Am 21. November 2013 verkündete die ukrainische Regierung unter Präsident Wiktor Janukowitsch, das lange vorbereitete Völkerrechts- und Wirtschaftsabkommen mit der Europäischen Union nicht zu unterzeichnen - gegen diese Entscheidung versammelten sich noch in derselben Nacht Regierungskritiker und pro-europäische Bürger auf dem "Majdan Nesaleschnosti", dem Platz der Unabhängigkeit, in Kiew. Jürgen Wertheimer, der bis 2015 an der Uni Tübingen Neuere Deutsche Literaturwissenschaft und Komparatistik gelehrt hat, geht in seiner Publikation "Maidan, Tahrir, Taksim. Die Sprache der Plätze" auf die Dynamik von Bürgerprotesten und die Bedeutung öffentlicher Versammlungsorte ein.

 

Herr Wertheimer, wieso hat die Protestbewegung in der Ukraine den Maidan in Kiew gewählt?

Wertheimer: Kiew ist ein historischer Symbolort. Einerseits als Keimzelle Russlands, von dessen Vorläufer "Rus" sie im Mittelalter das Zentrum war. Andererseits war der Maidan im Lauf seiner extrem wechselhaften Geschichte immer auch ein Ort der Abgrenzung für die Ukraine und ihre Anlehnung an den Westen. Ihn zu besetzen heißt, die Ukraine zu besitzen, zumindest symbolisch. Seine Botschaft lautet: Hier sind wir! Und die Säule in seiner Mitte ist eine Art ideologischer Totempfahl ukrainischer Identität.

Können Sie die Atmosphäre auf einem besetzten Platz und insbesondere auf dem Maidan vor fünf Jahren beschreiben?

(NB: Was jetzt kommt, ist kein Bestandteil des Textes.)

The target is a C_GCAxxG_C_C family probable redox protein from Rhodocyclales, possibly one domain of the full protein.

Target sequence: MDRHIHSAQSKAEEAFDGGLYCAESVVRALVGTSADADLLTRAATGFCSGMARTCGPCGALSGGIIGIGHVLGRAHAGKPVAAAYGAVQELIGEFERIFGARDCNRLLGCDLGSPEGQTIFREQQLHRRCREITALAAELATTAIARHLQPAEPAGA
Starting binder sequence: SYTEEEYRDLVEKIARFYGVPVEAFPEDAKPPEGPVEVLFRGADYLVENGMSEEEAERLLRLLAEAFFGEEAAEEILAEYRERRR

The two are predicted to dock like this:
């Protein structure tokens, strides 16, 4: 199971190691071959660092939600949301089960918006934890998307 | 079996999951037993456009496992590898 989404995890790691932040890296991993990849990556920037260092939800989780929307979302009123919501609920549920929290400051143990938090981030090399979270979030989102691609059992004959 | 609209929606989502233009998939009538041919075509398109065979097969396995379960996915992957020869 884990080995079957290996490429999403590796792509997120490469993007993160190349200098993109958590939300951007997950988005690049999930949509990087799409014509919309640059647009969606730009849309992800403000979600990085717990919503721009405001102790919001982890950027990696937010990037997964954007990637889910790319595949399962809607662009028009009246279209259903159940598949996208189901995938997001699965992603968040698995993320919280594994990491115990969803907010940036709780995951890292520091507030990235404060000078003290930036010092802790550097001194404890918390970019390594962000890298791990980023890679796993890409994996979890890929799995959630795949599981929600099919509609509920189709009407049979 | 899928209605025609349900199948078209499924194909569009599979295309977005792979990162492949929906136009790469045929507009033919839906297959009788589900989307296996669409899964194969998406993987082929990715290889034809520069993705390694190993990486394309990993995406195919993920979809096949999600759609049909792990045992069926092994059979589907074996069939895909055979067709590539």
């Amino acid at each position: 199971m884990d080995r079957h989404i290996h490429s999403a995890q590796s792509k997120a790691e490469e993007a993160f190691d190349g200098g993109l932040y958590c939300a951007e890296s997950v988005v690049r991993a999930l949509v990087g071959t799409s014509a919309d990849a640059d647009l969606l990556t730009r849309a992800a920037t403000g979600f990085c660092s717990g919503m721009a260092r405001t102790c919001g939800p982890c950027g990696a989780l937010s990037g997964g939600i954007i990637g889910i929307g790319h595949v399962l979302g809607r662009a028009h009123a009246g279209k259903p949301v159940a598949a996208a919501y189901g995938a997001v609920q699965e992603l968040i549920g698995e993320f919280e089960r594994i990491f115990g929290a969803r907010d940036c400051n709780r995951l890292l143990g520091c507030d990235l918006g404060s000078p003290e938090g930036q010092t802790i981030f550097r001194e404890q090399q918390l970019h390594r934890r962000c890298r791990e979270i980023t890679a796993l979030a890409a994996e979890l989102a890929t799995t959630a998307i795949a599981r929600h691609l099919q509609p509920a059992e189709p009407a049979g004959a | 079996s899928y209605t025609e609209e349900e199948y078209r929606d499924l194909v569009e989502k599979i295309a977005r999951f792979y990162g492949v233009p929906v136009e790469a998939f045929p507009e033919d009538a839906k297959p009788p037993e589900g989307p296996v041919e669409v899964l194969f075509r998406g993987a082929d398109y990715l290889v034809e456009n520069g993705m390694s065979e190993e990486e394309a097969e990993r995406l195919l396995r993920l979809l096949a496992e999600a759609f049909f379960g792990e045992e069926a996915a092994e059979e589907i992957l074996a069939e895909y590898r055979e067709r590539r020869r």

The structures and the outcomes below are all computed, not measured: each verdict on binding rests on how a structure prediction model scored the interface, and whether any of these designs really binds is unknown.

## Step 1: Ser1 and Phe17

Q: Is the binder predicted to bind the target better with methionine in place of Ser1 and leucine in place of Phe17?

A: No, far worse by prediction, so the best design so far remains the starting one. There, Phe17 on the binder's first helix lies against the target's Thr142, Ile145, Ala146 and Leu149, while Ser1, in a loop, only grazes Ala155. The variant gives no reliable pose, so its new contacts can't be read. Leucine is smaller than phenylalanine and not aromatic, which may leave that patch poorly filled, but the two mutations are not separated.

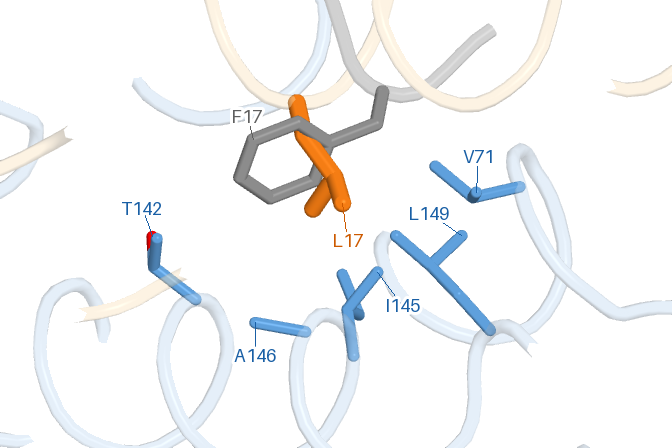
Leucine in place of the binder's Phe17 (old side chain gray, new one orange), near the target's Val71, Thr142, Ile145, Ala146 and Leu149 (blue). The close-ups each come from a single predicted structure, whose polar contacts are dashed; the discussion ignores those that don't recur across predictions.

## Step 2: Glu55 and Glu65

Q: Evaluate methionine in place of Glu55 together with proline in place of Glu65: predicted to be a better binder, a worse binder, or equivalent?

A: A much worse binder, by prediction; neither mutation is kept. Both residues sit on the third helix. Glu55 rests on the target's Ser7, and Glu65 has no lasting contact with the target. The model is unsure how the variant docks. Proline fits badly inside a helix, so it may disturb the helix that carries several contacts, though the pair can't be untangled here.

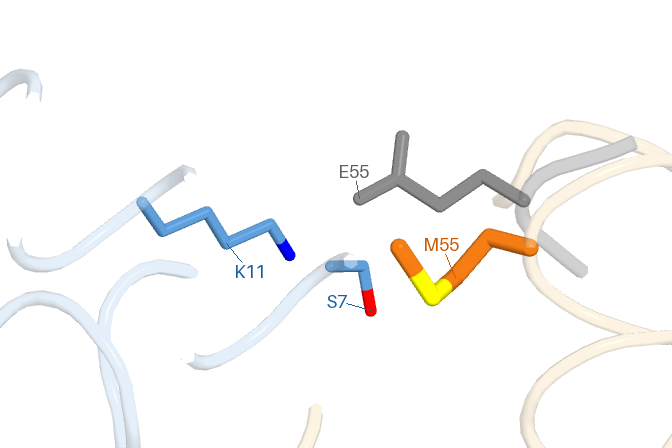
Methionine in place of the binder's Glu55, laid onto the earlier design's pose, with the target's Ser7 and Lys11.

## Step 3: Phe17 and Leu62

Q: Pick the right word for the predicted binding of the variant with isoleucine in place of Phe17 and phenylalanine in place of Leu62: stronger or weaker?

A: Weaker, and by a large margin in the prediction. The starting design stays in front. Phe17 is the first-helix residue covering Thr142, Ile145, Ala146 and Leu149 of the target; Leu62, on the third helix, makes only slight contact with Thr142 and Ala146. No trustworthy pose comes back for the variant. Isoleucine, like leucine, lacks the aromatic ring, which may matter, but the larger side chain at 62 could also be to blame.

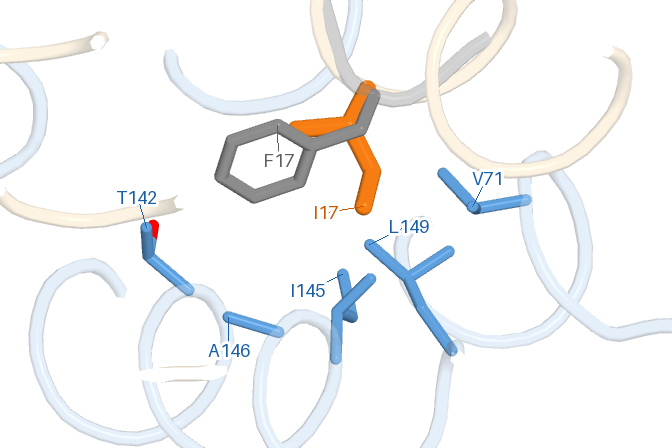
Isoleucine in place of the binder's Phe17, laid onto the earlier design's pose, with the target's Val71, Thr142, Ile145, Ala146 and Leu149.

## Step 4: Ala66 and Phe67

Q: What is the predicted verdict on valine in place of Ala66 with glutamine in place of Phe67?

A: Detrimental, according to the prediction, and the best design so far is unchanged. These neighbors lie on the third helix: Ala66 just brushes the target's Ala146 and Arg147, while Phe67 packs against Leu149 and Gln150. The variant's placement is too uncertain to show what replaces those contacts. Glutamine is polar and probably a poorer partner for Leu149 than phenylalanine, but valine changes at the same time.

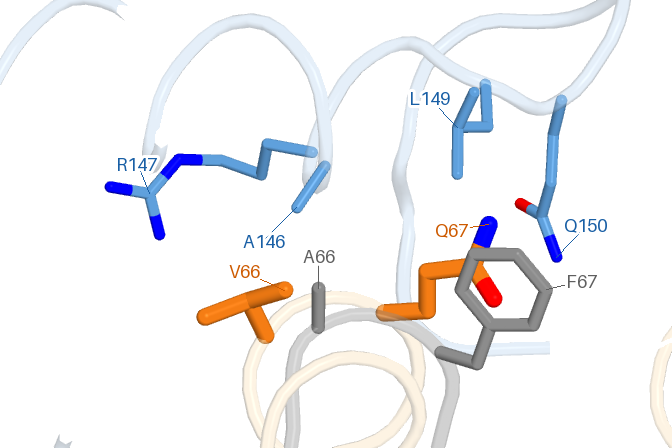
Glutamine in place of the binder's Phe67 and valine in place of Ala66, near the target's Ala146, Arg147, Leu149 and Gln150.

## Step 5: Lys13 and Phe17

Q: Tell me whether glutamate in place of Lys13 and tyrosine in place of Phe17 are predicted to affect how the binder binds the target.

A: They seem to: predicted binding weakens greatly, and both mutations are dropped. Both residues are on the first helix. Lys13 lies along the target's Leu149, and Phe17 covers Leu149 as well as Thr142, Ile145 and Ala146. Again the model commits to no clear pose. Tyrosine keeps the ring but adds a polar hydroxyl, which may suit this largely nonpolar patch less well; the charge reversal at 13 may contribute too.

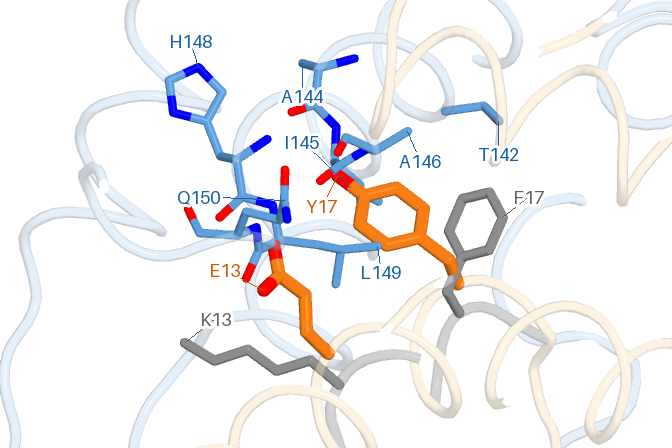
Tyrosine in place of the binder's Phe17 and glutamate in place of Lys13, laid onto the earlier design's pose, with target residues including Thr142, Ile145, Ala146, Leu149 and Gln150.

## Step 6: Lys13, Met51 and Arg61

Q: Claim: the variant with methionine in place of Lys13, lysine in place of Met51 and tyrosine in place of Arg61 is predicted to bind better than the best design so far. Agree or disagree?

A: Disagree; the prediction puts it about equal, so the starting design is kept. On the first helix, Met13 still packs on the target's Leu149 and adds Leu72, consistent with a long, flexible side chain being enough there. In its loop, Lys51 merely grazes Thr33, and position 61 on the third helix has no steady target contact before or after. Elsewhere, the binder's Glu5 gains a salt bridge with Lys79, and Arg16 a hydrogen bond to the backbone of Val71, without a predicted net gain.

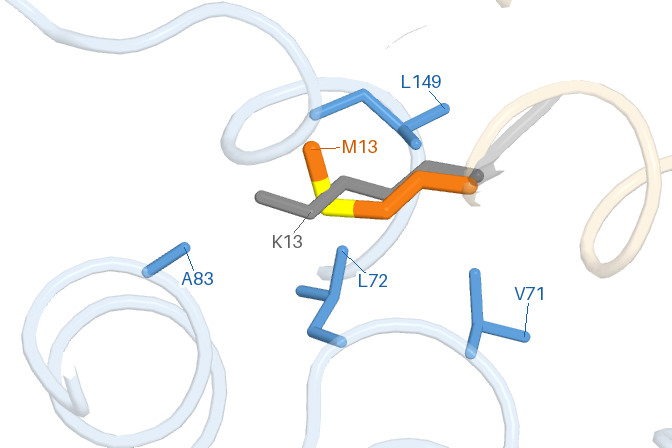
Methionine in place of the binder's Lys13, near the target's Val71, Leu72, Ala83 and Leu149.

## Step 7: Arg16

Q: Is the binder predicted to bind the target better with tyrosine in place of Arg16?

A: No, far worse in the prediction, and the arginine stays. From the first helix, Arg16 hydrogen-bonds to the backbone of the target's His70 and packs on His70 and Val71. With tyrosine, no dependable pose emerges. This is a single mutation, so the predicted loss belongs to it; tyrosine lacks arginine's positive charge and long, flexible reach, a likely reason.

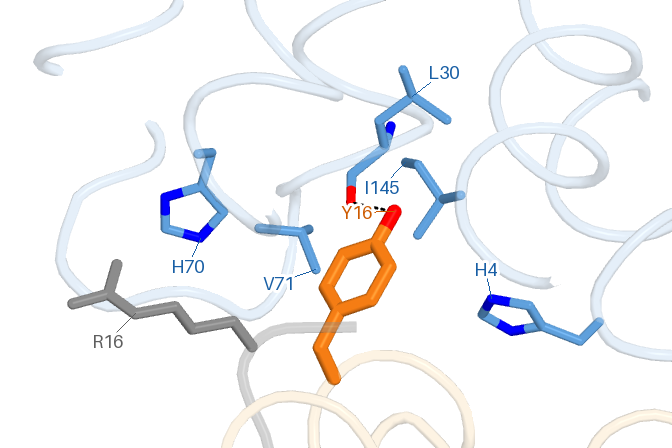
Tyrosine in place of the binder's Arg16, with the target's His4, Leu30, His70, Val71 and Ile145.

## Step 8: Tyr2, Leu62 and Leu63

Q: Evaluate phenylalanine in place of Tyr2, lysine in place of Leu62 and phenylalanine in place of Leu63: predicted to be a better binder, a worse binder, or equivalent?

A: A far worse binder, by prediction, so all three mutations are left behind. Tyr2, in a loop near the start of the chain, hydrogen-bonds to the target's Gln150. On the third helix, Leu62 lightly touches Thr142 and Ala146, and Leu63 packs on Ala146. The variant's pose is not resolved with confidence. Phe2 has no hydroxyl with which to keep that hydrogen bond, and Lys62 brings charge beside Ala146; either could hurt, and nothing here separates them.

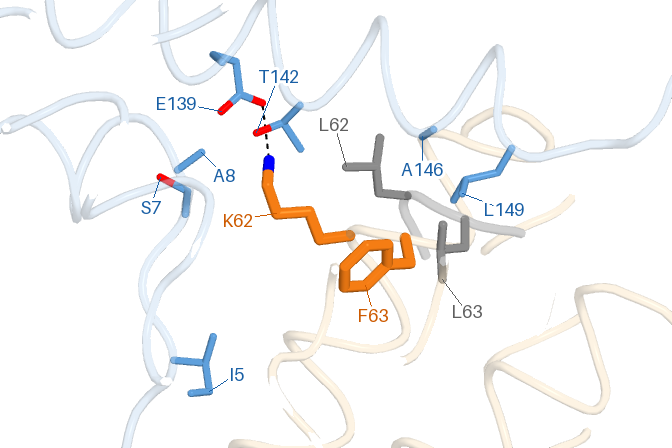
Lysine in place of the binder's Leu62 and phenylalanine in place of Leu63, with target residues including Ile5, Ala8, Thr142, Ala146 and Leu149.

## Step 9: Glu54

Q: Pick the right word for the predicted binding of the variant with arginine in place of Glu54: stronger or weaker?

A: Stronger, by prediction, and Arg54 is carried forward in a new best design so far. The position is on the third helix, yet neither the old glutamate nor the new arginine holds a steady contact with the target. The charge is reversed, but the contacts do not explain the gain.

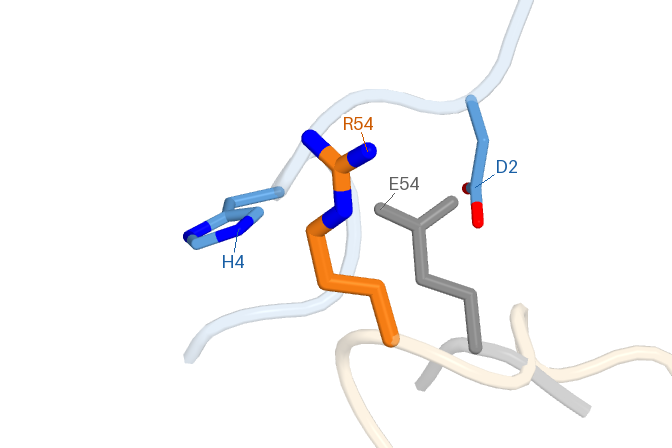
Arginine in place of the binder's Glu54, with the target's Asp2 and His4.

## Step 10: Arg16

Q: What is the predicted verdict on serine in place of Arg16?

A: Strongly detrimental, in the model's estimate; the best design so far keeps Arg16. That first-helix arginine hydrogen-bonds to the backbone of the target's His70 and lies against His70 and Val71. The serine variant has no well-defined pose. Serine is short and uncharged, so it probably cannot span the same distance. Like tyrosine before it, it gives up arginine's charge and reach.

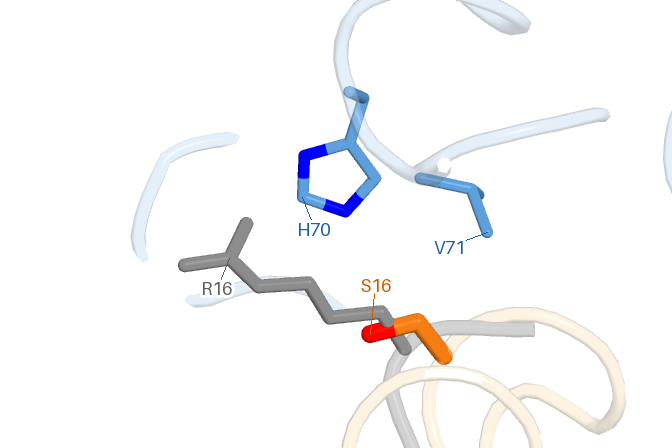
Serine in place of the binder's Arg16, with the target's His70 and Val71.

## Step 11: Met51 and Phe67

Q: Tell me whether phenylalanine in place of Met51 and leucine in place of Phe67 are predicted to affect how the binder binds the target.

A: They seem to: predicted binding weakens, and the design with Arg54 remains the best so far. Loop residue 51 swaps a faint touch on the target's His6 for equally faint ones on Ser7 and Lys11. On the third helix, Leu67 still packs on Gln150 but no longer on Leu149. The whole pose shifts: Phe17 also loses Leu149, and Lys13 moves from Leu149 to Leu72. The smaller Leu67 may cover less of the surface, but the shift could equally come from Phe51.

Wertheimer: Die Besetzung eines urbanen Territoriums auf Zeit durch eine große Menschenmasse ist keine übliche Demonstration. Sie ist eine Kriegserklärung an das System und wird auch als solche verstanden. Darum ist der Platz ein Miniaturkrieg mit all seinen Risiken. Es kommt zu Übergriffen jeglicher Art und Rivalitäten der verschiedenen Gruppen auf dem Platz. Zugleich fanden auf dem Maidan Menschen zueinander und wurden Teil von etwas Größerem. Eine wahnsinnige Erfahrung, vielleicht auch eine gefährliche Illusion. Wenn schon - endlich war der Bann des Schweigens gebrochen, sie redeten miteinander, man redete über sie, verhandelte mit ihnen.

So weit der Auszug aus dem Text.